Langkah tersebut tercermin dari terjalinnya kerja sama antara Pemerintah Kabupaten Tanah Laut (Pemkab Tala) dan PT Jaminan Kredit Indonesia (Jamkrindo), yang difokuskan pada optimalisasi layanan penjaminan kredit bagi UMKM. Kolaborasi ini ditandai dengan penandatanganan Nota Kesepahaman (MoU) sebagai dasar sinergi kedua belah pihak dalam mendorong inklusi keuangan di daerah.
Selama ini, keterbatasan agunan kerap menjadi tembok pembatas bagi UMKM untuk mengakses permodalan dari lembaga keuangan formal. Melalui skema penjaminan kredit Jamkrindo, hambatan tersebut diharapkan dapat diminimalkan sehingga pelaku usaha memiliki ruang lebih luas untuk mengembangkan usahanya.

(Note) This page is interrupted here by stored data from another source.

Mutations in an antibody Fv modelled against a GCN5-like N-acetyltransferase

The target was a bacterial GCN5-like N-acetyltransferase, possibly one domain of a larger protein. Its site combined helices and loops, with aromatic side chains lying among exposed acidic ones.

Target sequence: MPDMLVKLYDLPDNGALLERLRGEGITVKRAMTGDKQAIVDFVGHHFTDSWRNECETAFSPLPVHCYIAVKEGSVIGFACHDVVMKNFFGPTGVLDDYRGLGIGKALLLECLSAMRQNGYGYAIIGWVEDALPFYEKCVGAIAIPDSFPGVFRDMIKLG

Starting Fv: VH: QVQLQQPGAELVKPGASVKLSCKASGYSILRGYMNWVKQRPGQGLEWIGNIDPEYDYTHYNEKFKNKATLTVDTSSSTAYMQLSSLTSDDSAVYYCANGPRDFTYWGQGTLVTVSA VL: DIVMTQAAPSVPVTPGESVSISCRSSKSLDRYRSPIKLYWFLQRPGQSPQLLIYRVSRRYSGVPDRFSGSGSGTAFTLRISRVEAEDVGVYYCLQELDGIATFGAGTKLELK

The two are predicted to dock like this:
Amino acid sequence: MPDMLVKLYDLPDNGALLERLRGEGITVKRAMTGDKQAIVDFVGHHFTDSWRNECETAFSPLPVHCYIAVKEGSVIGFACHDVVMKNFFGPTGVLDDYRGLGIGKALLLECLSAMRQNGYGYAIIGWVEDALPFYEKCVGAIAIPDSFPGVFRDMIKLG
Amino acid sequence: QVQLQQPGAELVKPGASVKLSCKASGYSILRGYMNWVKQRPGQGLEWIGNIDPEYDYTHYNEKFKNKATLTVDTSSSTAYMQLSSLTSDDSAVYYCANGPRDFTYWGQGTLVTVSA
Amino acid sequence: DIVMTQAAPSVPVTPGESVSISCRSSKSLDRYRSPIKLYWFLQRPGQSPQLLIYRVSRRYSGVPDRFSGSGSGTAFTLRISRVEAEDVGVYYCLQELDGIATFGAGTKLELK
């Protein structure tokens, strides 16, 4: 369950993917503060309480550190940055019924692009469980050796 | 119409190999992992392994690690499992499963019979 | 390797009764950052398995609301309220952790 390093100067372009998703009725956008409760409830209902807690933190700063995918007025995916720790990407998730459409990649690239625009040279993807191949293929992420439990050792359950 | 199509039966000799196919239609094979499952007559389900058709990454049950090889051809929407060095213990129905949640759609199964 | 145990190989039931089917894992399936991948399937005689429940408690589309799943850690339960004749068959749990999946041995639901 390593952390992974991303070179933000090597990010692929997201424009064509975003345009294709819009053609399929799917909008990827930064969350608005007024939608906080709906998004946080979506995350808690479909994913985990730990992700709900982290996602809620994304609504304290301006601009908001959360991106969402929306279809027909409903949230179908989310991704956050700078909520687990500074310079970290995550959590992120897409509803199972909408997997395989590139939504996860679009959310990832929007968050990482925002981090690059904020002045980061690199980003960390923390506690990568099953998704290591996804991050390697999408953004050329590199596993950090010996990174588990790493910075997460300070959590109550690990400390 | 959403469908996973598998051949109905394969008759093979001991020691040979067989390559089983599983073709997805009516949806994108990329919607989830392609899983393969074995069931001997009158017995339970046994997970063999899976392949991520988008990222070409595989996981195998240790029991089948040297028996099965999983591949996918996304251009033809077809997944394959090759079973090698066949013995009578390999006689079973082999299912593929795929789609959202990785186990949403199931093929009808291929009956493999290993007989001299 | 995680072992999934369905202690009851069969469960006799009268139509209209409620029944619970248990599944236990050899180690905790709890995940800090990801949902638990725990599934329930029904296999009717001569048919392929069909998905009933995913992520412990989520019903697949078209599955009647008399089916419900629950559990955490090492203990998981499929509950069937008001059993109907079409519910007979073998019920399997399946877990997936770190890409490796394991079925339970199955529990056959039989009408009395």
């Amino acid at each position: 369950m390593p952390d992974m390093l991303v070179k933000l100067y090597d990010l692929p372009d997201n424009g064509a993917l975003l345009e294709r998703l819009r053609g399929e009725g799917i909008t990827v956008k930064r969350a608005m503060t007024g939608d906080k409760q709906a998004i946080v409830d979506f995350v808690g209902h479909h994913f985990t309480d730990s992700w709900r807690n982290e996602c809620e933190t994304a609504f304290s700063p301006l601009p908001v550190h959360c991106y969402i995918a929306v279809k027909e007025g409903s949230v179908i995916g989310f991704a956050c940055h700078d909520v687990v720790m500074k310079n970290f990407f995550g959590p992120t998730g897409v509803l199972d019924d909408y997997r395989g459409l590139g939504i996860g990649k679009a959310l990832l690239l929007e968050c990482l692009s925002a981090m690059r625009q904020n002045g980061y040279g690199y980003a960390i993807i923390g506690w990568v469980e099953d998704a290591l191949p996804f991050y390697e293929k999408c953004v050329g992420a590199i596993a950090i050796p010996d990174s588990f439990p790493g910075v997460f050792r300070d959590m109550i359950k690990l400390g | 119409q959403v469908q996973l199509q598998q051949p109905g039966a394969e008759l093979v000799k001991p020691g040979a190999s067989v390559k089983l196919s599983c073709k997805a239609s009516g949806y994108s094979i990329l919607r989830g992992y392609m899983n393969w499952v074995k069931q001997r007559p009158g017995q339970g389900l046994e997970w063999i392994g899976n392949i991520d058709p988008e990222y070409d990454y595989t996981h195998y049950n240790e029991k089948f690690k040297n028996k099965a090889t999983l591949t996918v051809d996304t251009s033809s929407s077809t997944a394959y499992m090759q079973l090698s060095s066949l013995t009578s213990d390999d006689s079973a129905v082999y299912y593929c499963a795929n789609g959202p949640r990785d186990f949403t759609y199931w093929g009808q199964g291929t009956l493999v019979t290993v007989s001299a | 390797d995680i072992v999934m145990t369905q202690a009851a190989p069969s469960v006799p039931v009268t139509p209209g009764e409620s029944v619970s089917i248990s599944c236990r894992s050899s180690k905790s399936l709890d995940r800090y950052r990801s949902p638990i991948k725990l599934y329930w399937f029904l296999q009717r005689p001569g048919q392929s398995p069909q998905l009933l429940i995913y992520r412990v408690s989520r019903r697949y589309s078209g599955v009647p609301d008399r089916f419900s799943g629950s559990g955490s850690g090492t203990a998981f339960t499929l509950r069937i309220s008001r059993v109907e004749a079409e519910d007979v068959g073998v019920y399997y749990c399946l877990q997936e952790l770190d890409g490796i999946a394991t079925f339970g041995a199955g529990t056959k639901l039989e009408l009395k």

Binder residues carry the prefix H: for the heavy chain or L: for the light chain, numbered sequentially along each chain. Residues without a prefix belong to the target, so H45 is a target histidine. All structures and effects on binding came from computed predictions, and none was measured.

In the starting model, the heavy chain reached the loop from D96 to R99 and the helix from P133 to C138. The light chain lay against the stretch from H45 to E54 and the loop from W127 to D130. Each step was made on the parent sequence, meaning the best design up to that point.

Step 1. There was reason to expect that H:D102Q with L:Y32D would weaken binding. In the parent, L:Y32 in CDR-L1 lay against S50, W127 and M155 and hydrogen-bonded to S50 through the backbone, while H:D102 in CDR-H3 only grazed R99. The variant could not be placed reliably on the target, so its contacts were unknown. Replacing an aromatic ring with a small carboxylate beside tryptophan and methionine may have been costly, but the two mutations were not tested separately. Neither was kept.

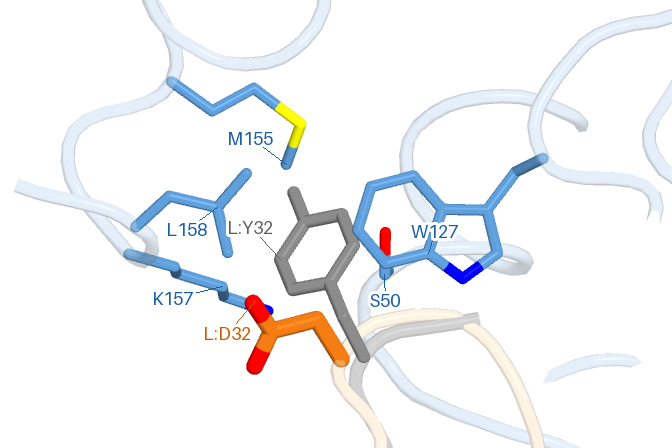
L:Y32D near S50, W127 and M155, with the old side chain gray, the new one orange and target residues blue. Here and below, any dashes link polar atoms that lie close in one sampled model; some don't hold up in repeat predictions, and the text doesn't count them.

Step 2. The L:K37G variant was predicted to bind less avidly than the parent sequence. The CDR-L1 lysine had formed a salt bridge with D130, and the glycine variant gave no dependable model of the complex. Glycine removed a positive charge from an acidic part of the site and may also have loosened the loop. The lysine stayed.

Bupati Tanah Laut menilai kerja sama ini sebagai bagian dari upaya membangun ekosistem usaha yang lebih adaptif terhadap kondisi riil UMKM. Menurutnya, pemerintah daerah perlu hadir bukan hanya sebagai regulator, tetapi juga fasilitator yang membuka jalan pertumbuhan ekonomi dari level akar rumput.
“UMKM memiliki potensi besar, namun sering terkendala pada akses pembiayaan. Dengan adanya penjaminan kredit, peluang mereka untuk naik kelas menjadi lebih terbuka,” ujarnya.

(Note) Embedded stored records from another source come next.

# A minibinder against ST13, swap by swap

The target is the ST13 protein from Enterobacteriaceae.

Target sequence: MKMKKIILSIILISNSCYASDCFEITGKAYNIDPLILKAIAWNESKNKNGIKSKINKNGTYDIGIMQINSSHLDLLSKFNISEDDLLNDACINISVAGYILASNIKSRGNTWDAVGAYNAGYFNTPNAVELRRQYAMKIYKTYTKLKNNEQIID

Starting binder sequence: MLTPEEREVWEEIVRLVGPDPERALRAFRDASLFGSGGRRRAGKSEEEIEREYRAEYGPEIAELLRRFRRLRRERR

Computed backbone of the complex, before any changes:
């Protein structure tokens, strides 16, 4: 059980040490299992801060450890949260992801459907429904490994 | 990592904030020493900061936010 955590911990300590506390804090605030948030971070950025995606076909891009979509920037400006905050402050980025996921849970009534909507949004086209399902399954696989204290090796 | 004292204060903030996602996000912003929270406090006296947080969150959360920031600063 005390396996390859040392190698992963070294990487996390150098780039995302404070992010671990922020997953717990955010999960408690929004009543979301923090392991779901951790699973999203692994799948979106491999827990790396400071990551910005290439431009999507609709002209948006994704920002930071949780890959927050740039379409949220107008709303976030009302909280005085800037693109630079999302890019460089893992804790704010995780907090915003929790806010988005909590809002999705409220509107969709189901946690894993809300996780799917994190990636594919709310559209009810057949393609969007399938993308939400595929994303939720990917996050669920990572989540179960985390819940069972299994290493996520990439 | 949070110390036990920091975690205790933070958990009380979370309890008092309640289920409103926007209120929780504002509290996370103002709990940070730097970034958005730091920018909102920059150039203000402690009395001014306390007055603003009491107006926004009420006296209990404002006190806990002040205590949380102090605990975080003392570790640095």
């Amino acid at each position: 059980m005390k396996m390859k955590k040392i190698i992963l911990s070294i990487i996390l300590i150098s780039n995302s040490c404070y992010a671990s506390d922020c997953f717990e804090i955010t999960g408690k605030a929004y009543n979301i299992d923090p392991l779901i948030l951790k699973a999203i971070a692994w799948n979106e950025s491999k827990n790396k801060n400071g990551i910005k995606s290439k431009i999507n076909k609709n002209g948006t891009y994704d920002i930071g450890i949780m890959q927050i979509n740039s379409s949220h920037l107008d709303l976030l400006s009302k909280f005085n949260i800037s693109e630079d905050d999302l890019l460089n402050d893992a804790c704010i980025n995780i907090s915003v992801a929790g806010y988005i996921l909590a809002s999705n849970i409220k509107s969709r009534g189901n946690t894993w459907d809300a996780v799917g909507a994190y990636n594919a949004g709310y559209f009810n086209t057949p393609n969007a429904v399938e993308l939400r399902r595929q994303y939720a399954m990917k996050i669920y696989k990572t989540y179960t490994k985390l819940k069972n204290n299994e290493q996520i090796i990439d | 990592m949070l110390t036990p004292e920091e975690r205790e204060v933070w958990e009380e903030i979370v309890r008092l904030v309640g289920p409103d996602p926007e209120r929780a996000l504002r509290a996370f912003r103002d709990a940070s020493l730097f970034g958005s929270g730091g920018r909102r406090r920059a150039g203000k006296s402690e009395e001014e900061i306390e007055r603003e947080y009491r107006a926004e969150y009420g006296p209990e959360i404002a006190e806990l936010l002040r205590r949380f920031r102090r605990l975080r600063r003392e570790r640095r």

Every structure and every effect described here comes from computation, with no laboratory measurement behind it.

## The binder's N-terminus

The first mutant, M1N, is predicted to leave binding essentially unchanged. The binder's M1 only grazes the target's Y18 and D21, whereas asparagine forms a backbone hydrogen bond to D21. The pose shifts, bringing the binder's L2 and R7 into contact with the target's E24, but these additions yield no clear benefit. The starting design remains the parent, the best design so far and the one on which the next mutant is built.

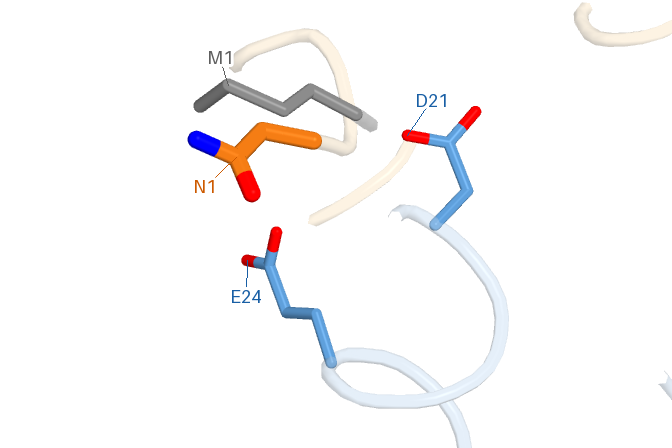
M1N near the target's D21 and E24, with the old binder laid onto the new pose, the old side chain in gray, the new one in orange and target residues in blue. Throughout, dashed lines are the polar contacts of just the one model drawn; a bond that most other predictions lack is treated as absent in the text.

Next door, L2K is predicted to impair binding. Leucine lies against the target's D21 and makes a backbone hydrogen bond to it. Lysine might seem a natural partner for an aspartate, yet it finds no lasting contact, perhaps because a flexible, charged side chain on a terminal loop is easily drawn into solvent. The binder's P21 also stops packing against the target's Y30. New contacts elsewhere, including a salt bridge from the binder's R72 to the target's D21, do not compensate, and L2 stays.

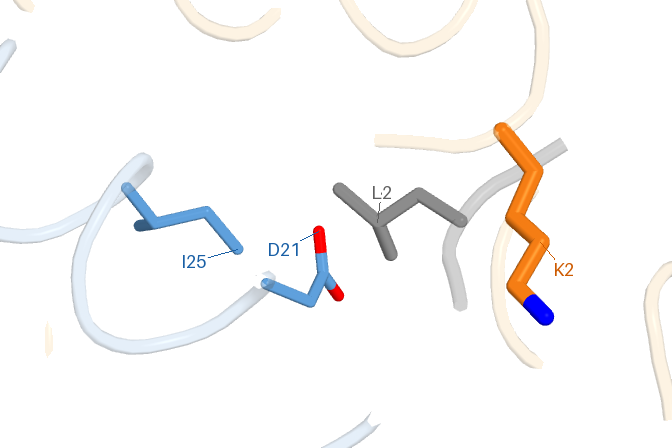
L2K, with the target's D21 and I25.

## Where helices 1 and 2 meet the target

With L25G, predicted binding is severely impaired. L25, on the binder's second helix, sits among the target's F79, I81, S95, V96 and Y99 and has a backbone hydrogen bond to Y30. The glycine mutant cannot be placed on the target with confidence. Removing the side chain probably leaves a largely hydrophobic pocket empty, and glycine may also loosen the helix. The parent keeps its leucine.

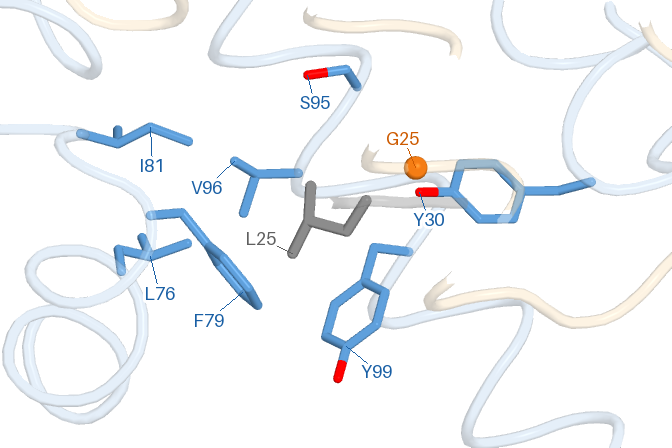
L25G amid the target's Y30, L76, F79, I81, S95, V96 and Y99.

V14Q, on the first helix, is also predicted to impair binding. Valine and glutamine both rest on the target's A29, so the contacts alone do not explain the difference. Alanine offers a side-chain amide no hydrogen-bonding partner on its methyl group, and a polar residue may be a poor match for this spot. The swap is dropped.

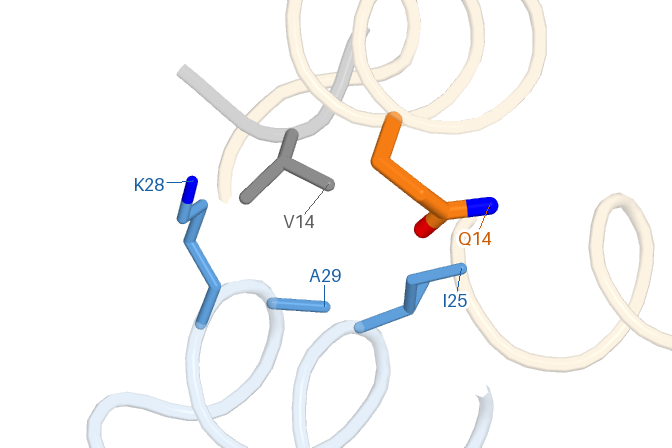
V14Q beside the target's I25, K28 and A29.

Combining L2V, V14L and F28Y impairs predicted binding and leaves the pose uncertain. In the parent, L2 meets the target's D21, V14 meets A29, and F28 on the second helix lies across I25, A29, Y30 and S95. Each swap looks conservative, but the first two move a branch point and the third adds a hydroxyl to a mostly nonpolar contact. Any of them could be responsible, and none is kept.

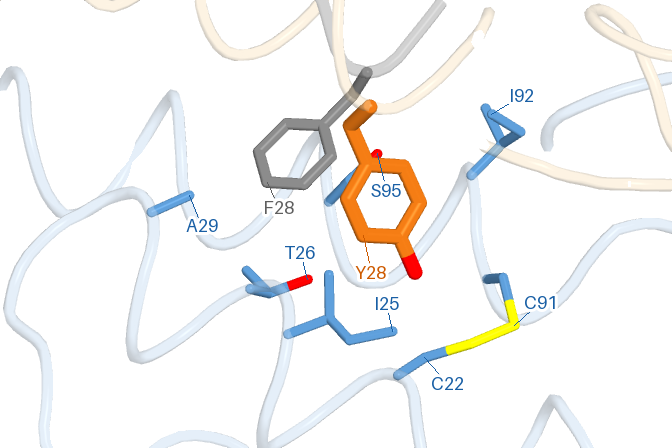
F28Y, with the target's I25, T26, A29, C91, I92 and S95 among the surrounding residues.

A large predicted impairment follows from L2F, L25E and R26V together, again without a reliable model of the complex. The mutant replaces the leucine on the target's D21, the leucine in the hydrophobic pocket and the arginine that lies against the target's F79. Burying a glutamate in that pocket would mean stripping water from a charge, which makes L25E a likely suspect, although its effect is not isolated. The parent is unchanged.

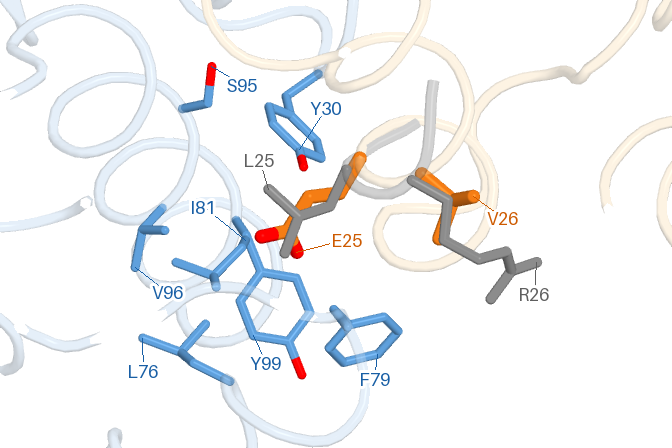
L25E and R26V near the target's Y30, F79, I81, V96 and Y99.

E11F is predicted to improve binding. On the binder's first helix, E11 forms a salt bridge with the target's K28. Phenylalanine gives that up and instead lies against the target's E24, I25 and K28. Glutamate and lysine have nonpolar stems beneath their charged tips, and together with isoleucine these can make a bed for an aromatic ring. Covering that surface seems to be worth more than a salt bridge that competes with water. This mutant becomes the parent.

Dari sisi Jamkrindo, dukungan terhadap program daerah dinyatakan sebagai komitmen untuk memastikan penyaluran kredit berjalan lebih aman, terukur, dan tepat sasaran. Skema penjaminan ini diharapkan mampu memberikan rasa percaya bagi lembaga keuangan sekaligus keberanian bagi pelaku UMKM untuk mengembangkan usaha.
Pemkab Tanah Laut pun optimistis, sinergi ini tidak hanya mempercepat pertumbuhan UMKM, tetapi juga memberikan efek berganda terhadap penciptaan lapangan kerja dan penguatan ekonomi daerah secara berkelanjutan.